▶ **Exercise aim**
The records below are to be transcribed exactly, with the pictures removed.

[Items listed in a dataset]
---+---

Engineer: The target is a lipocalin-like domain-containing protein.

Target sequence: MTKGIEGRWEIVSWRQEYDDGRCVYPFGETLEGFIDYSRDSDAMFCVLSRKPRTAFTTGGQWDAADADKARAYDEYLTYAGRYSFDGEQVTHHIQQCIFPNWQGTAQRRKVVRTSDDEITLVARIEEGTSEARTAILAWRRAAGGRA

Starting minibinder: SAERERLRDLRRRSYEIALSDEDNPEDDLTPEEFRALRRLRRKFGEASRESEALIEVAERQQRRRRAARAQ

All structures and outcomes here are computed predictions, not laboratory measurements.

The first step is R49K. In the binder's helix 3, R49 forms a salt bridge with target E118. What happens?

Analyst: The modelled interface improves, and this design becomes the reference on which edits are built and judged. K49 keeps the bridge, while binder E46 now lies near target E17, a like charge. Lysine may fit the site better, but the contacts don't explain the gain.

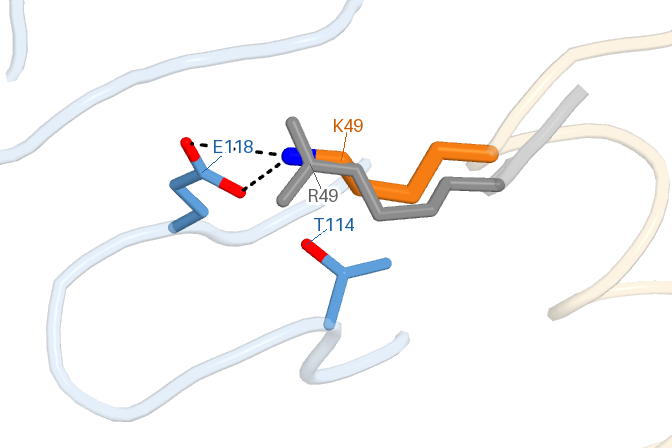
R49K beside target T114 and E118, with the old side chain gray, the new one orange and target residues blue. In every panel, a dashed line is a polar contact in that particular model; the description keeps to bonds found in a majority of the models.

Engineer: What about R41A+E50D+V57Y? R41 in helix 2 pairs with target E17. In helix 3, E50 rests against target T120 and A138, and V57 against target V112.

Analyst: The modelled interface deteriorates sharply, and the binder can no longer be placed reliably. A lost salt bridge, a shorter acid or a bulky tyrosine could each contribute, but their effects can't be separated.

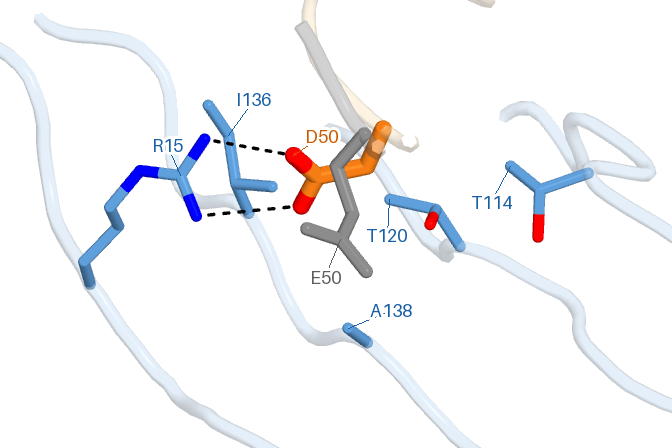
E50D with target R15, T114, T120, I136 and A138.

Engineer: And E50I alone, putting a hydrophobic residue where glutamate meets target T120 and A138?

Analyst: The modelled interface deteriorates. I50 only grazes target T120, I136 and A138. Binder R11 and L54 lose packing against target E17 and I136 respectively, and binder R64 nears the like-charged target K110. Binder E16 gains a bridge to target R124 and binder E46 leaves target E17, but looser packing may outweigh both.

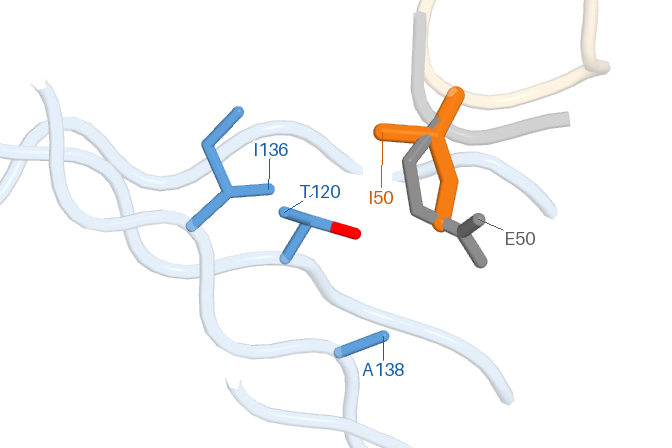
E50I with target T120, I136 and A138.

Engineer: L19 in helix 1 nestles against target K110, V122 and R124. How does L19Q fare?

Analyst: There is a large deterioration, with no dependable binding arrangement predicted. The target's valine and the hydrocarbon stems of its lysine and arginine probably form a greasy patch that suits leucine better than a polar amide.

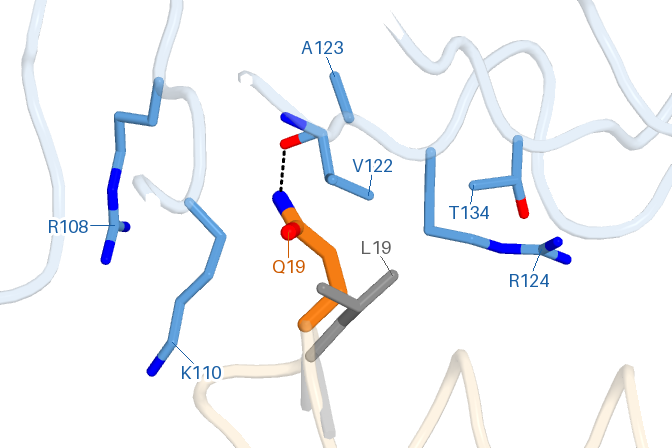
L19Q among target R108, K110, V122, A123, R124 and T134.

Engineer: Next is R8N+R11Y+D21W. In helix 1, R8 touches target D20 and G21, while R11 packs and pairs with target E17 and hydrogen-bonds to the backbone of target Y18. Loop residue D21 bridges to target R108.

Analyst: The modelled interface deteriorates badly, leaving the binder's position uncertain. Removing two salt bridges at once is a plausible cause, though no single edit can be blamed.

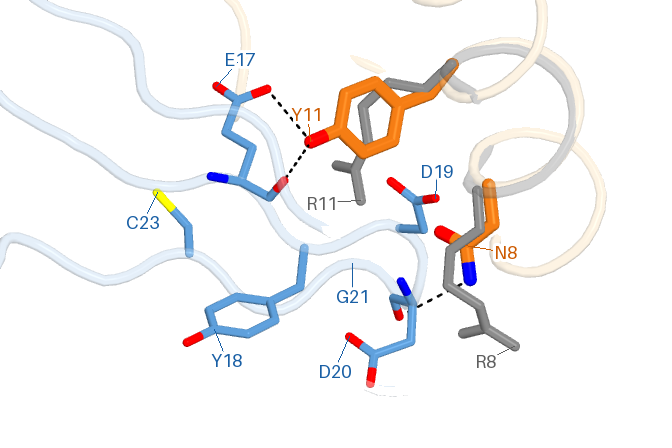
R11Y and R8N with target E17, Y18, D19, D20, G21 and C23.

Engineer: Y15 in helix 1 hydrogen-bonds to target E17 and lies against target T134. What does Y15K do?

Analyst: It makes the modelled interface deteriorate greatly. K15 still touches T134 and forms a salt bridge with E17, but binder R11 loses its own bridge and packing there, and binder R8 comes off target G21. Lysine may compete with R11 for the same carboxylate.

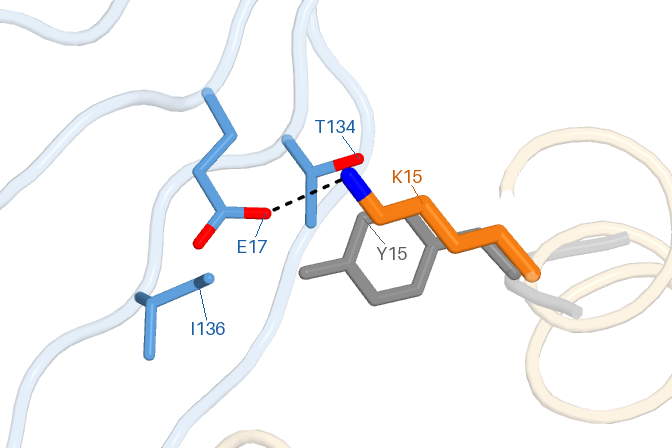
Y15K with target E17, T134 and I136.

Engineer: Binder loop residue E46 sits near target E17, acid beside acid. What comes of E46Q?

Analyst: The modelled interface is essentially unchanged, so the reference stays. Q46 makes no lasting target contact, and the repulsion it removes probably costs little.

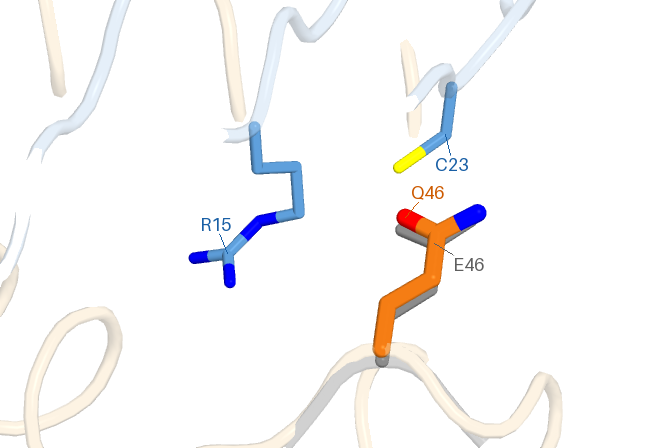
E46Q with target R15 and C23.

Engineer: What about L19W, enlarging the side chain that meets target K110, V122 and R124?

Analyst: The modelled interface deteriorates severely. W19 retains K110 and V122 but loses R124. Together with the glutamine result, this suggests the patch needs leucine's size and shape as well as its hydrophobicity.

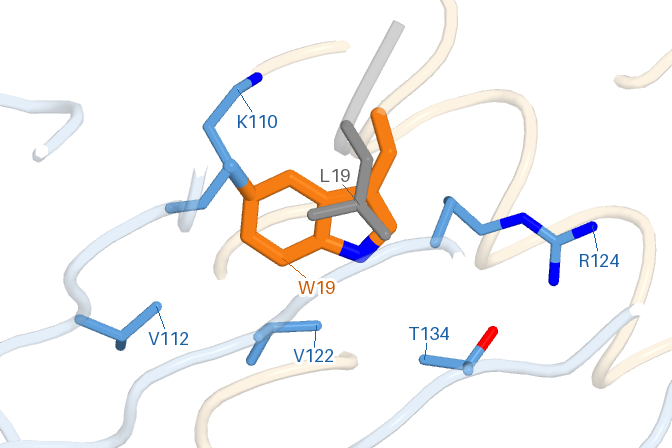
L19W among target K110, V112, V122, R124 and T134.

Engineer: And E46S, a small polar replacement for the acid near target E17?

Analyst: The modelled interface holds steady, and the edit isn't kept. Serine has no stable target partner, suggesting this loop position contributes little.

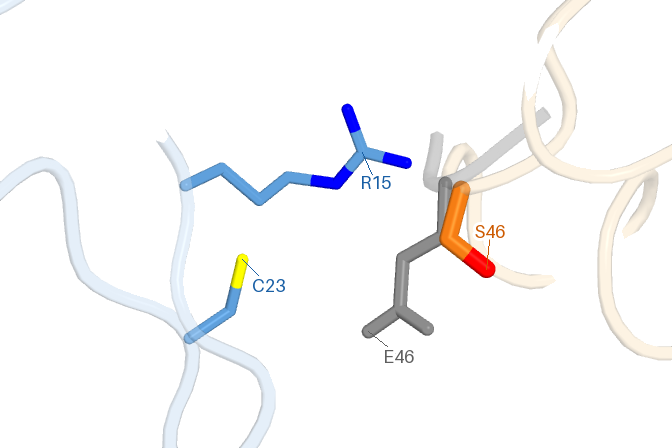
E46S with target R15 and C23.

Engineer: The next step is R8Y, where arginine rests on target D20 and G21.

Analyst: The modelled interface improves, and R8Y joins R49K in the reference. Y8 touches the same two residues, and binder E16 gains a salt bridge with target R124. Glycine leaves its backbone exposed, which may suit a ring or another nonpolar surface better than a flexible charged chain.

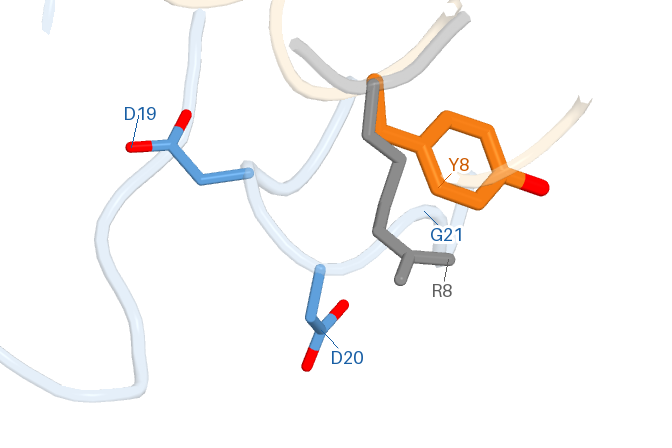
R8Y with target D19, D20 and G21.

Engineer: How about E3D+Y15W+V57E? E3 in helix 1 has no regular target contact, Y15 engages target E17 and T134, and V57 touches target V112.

---+---

▶ **Response below**
Engineer: The target is a lipocalin-like domain-containing protein.

Target sequence: MTKGIEGRWEIVSWRQEYDDGRCVYPFGETLEGFIDYSRDSDAMFCVLSRKPRTAFTTGGQWDAADADKARAYDEYLTYAGRYSFDGEQVTHHIQQCIFPNWQGTAQRRKVVRTSDDEITLVARIEEGTSEARTAILAWRRAAGGRA

Starting minibinder: SAERERLRDLRRRSYEIALSDEDNPEDDLTPEEFRALRRLRRKFGEASRESEALIEVAERQQRRRRAARAQ

All structures and outcomes here are computed predictions, not laboratory measurements.

The first step is R49K. In the binder's helix 3, R49 forms a salt bridge with target E118. What happens?

Analyst: The modelled interface improves, and this design becomes the reference on which edits are built and judged. K49 keeps the bridge, while binder E46 now lies near target E17, a like charge. Lysine may fit the site better, but the contacts don't explain the gain.

R49K beside target T114 and E118, with the old side chain gray, the new one orange and target residues blue. In every panel, a dashed line is a polar contact in that particular model; the description keeps to bonds found in a majority of the models.

Engineer: What about R41A+E50D+V57Y? R41 in helix 2 pairs with target E17. In helix 3, E50 rests against target T120 and A138, and V57 against target V112.

Analyst: The modelled interface deteriorates sharply, and the binder can no longer be placed reliably. A lost salt bridge, a shorter acid or a bulky tyrosine could each contribute, but their effects can't be separated.

E50D with target R15, T114, T120, I136 and A138.

Engineer: And E50I alone, putting a hydrophobic residue where glutamate meets target T120 and A138?

Analyst: The modelled interface deteriorates. I50 only grazes target T120, I136 and A138. Binder R11 and L54 lose packing against target E17 and I136 respectively, and binder R64 nears the like-charged target K110. Binder E16 gains a bridge to target R124 and binder E46 leaves target E17, but looser packing may outweigh both.

E50I with target T120, I136 and A138.

Engineer: L19 in helix 1 nestles against target K110, V122 and R124. How does L19Q fare?

Analyst: There is a large deterioration, with no dependable binding arrangement predicted. The target's valine and the hydrocarbon stems of its lysine and arginine probably form a greasy patch that suits leucine better than a polar amide.

L19Q among target R108, K110, V122, A123, R124 and T134.

Engineer: Next is R8N+R11Y+D21W. In helix 1, R8 touches target D20 and G21, while R11 packs and pairs with target E17 and hydrogen-bonds to the backbone of target Y18. Loop residue D21 bridges to target R108.

Analyst: The modelled interface deteriorates badly, leaving the binder's position uncertain. Removing two salt bridges at once is a plausible cause, though no single edit can be blamed.

R11Y and R8N with target E17, Y18, D19, D20, G21 and C23.

Engineer: Y15 in helix 1 hydrogen-bonds to target E17 and lies against target T134. What does Y15K do?

Analyst: It makes the modelled interface deteriorate greatly. K15 still touches T134 and forms a salt bridge with E17, but binder R11 loses its own bridge and packing there, and binder R8 comes off target G21. Lysine may compete with R11 for the same carboxylate.

Y15K with target E17, T134 and I136.

Engineer: Binder loop residue E46 sits near target E17, acid beside acid. What comes of E46Q?

Analyst: The modelled interface is essentially unchanged, so the reference stays. Q46 makes no lasting target contact, and the repulsion it removes probably costs little.

E46Q with target R15 and C23.

Engineer: What about L19W, enlarging the side chain that meets target K110, V122 and R124?

Analyst: The modelled interface deteriorates severely. W19 retains K110 and V122 but loses R124. Together with the glutamine result, this suggests the patch needs leucine's size and shape as well as its hydrophobicity.

L19W among target K110, V112, V122, R124 and T134.

Engineer: And E46S, a small polar replacement for the acid near target E17?

Analyst: The modelled interface holds steady, and the edit isn't kept. Serine has no stable target partner, suggesting this loop position contributes little.

E46S with target R15 and C23.

Engineer: The next step is R8Y, where arginine rests on target D20 and G21.

Analyst: The modelled interface improves, and R8Y joins R49K in the reference. Y8 touches the same two residues, and binder E16 gains a salt bridge with target R124. Glycine leaves its backbone exposed, which may suit a ring or another nonpolar surface better than a flexible charged chain.

R8Y with target D19, D20 and G21.

Engineer: How about E3D+Y15W+V57E? E3 in helix 1 has no regular target contact, Y15 engages target E17 and T134, and V57 touches target V112.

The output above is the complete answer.